É preciso deixar claro que a vantagem cognitiva que os cientistas apontam não tem relação com o tipo de déficit de memória visto em pacientes com demência, e a ciência que respalda essa teoria é baseada apenas em testes com idosos considerados saudáveis. O problema de uma pessoa com Alzheimer avançado, por exemplo, não é uma demora relativa para acessar memórias, mas sim a perda completa de muitas delas.
Com essa ressalva, os cientistas elencam mais de uma centena de experimentos para sustentar sua teoria. Alguns desses trabalhos são testes comportamentais, outros são estudos que envolvem máquinas de ressonância magnética e outras tecnologias de imagem para ver o que acontece dentro do cérebro quando uma pessoa recobra uma memória.
Vários desses estudos mostram que, diferentemente do que ocorre em casos de demência, adultos mais velhos tem mais dificuldade do que os jovens de “deletar” memórias, ou deixas desaparecer aquelas das quais não precisam.
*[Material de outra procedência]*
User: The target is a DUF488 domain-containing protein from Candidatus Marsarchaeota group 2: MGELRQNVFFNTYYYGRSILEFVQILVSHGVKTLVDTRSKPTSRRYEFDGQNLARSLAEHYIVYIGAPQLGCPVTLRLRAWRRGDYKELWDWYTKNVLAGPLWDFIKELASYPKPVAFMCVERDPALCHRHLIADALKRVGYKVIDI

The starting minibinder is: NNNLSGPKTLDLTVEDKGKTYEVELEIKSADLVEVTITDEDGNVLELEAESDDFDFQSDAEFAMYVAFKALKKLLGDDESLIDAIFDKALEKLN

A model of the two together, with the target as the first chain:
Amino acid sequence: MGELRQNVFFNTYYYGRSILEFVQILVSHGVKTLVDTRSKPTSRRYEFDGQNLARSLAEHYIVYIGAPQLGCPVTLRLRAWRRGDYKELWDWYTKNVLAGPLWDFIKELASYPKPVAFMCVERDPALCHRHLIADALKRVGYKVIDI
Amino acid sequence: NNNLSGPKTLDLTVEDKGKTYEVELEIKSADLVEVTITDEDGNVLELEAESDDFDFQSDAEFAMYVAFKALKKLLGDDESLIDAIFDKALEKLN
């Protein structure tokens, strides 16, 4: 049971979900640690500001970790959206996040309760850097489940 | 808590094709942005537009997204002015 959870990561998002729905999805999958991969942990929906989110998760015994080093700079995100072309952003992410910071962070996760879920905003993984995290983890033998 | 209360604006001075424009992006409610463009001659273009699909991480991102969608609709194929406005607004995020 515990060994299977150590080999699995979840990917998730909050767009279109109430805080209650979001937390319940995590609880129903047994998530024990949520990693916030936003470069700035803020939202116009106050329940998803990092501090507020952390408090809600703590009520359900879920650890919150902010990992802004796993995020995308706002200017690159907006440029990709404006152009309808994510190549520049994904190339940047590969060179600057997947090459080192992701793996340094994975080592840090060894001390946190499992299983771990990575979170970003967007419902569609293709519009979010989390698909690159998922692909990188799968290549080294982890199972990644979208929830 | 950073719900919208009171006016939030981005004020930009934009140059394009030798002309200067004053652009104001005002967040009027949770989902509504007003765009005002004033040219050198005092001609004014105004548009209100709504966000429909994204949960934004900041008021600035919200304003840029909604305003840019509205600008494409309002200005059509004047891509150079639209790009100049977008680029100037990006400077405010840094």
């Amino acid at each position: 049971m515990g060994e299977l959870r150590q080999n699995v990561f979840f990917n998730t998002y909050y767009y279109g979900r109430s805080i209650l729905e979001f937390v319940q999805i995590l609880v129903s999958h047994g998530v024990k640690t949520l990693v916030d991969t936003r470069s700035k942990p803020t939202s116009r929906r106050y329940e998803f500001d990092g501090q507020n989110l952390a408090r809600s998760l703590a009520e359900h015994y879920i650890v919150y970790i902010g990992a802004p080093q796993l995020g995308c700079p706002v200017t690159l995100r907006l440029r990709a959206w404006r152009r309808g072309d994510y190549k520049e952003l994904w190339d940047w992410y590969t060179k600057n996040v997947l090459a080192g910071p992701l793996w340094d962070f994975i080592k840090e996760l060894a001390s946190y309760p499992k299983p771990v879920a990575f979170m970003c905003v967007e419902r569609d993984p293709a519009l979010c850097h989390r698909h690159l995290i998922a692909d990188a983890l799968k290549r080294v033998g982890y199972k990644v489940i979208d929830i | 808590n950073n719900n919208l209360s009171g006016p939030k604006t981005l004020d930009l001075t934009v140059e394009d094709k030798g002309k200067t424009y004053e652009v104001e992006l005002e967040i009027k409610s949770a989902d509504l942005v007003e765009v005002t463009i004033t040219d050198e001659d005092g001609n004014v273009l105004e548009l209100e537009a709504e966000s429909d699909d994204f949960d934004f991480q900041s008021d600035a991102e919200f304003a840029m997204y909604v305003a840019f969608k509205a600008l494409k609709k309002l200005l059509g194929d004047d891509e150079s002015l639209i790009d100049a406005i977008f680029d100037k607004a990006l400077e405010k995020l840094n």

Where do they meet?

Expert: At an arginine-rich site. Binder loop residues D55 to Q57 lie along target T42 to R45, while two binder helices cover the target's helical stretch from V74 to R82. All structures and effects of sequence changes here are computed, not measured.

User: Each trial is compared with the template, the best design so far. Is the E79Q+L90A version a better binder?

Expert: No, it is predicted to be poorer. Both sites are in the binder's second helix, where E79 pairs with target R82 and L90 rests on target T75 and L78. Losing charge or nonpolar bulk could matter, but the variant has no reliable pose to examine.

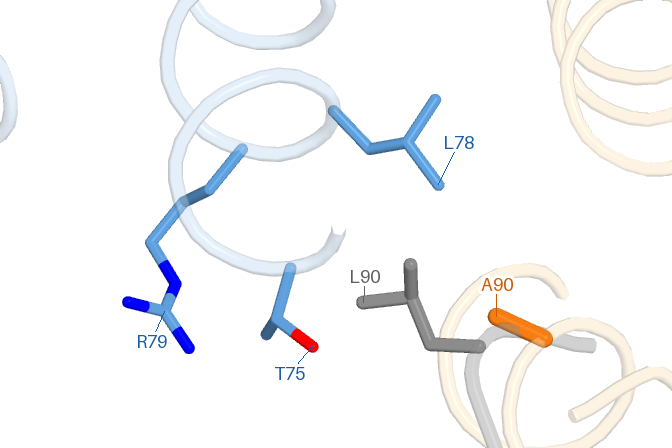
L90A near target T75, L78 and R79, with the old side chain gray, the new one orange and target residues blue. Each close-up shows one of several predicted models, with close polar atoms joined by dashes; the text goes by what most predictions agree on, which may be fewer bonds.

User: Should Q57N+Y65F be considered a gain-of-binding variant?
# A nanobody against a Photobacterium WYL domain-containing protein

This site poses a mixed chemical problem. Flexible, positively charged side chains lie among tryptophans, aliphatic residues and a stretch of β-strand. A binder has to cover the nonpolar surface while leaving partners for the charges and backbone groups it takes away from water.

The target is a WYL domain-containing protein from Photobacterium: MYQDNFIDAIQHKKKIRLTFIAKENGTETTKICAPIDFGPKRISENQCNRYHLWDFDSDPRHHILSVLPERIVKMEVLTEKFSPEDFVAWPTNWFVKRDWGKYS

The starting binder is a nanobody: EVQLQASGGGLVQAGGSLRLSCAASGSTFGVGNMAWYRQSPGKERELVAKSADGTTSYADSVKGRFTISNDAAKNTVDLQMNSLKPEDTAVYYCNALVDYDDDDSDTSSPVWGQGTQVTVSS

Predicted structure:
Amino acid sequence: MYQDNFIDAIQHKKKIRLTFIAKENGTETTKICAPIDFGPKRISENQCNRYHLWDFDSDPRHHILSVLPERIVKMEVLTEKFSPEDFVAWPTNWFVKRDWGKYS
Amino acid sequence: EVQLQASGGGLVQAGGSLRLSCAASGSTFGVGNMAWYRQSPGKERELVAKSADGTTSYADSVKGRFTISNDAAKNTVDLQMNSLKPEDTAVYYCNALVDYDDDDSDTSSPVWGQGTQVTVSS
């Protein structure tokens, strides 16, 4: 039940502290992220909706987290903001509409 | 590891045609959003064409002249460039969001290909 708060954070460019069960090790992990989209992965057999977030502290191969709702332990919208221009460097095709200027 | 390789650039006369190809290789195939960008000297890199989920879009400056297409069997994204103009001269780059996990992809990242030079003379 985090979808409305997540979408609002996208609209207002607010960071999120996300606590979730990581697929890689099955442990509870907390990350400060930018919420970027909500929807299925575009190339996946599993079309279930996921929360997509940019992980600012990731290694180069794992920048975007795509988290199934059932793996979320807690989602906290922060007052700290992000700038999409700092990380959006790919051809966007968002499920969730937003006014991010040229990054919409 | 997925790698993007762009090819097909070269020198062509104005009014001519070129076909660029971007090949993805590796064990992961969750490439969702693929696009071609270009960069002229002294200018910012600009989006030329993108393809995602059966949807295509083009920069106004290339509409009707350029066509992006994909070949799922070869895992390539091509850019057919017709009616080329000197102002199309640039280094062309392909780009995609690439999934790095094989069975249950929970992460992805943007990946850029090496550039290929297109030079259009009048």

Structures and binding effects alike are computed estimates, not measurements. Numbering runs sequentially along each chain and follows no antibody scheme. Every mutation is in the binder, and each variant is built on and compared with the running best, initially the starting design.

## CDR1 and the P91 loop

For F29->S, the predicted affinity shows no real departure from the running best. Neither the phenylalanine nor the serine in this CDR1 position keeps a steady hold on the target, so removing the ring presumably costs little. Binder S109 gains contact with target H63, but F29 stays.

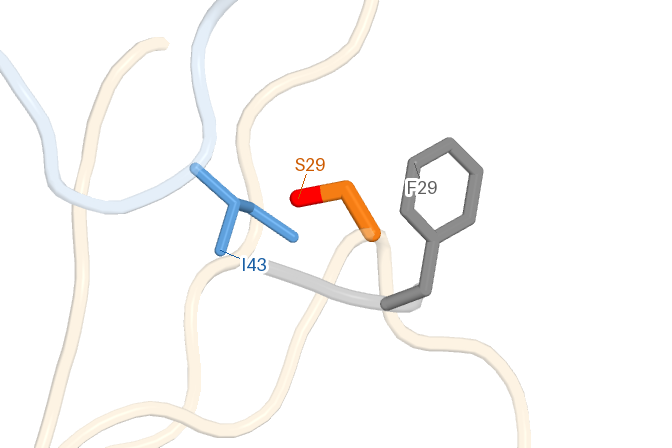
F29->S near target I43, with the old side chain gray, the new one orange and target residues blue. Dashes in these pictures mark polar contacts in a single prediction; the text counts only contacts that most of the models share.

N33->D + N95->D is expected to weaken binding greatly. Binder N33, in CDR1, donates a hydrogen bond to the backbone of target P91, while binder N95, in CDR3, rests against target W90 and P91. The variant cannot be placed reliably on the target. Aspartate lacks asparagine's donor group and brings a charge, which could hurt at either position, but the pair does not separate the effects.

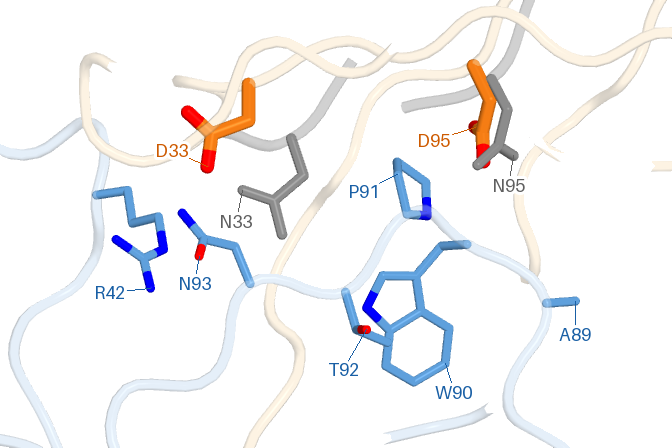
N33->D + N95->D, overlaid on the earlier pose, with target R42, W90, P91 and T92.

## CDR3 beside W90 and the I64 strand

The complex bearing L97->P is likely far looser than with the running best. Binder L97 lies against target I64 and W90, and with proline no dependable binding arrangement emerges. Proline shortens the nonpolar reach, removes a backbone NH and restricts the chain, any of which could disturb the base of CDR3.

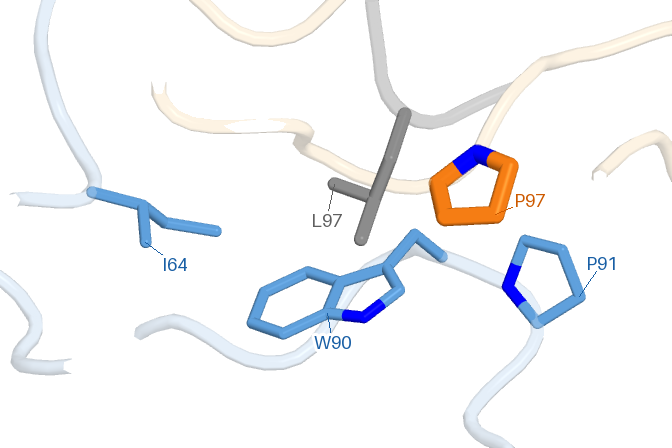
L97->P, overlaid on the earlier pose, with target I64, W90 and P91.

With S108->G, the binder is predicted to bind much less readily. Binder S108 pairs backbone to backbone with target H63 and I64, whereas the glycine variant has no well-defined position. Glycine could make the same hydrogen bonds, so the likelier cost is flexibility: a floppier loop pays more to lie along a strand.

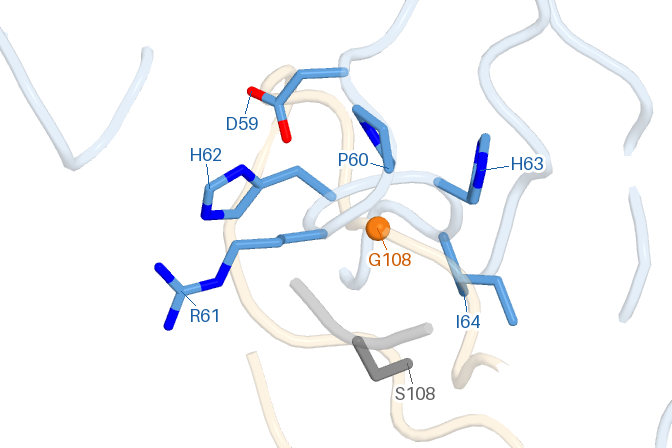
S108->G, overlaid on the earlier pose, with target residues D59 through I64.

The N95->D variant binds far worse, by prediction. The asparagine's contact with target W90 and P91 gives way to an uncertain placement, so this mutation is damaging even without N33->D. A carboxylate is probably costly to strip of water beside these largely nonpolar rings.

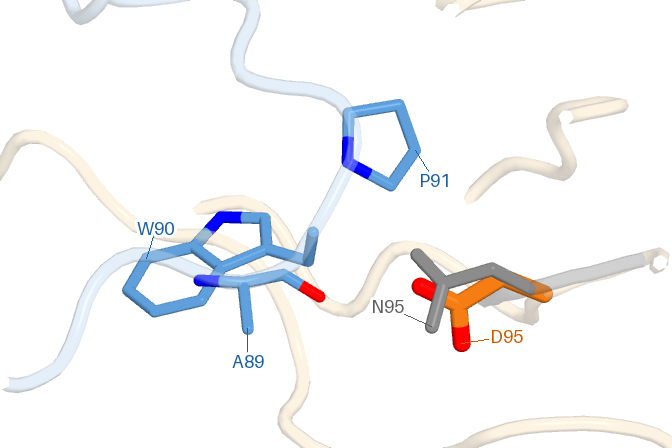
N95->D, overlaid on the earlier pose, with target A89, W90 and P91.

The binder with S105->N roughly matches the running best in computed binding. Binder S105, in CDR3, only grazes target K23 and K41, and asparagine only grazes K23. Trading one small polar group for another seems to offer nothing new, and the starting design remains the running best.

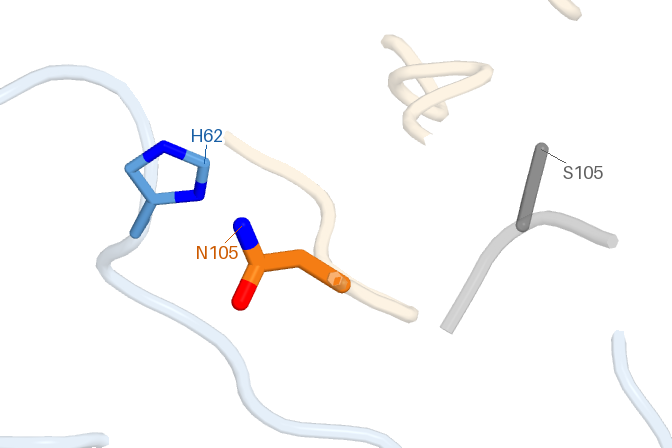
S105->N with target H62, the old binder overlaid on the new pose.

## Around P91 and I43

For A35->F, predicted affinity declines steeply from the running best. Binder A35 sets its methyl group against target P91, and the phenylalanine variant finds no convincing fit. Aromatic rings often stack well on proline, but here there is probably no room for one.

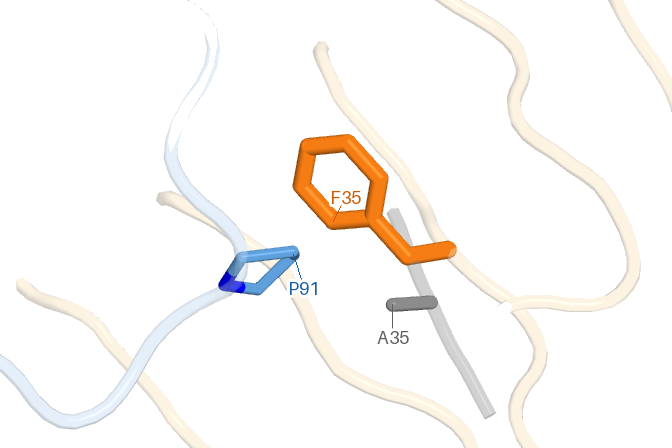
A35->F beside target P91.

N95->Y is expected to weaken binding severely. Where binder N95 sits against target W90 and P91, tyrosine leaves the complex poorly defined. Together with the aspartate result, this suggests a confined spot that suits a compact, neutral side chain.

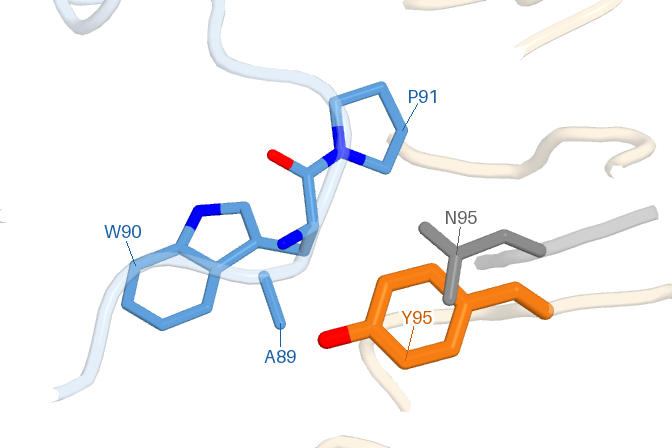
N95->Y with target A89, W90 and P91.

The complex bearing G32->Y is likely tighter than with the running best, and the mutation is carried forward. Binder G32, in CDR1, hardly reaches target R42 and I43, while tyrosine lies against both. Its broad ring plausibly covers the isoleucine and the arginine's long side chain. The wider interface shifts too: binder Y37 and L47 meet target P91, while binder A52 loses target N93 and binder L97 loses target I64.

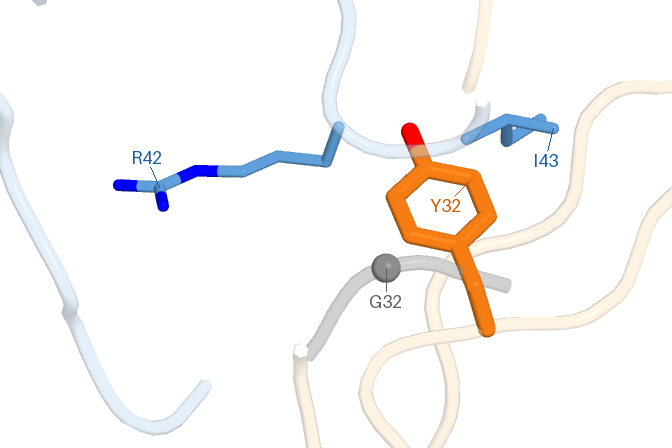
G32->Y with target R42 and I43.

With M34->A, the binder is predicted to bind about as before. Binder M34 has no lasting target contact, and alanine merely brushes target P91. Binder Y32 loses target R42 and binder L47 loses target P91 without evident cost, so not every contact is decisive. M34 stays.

Em um experimento de Michael Scullin, da Universidade Washington de St. Louis, psicólogos submetiam voluntários a uma tarefa de memorização/repetição, e mediam quanto estes relatavam memórias espontâneas durante os procedimento, além daquelas requisitadas. Adultos mais velhos, surpreendentemente, despejavam muito mais memórias ao longo do estudo.
Em um experimento de Lynn Hashner, em Toronto, voluntários foram colocados numa máquina de ressonância que mapeava atividade cerebral durante uma tarefa de memorização de imagens. Quando os cientistas dispensavam os voluntários de guardar na mente uma certa figura, a atividade cerebral diminuía, mas voluntários velhos tinham mais dificuldade de “desligar a imaginação”.
Scullin e outros defendiam que esse tipo de hiperativação oferecia apenas desvantagens. Mais recentemente, porém, Amer compilou outros experimento de memória, com problemas mais complexos, onde que há situações nas quais adultos mais velhos se saem melhor, ainda que demorem algum tempo para encontrar soluções.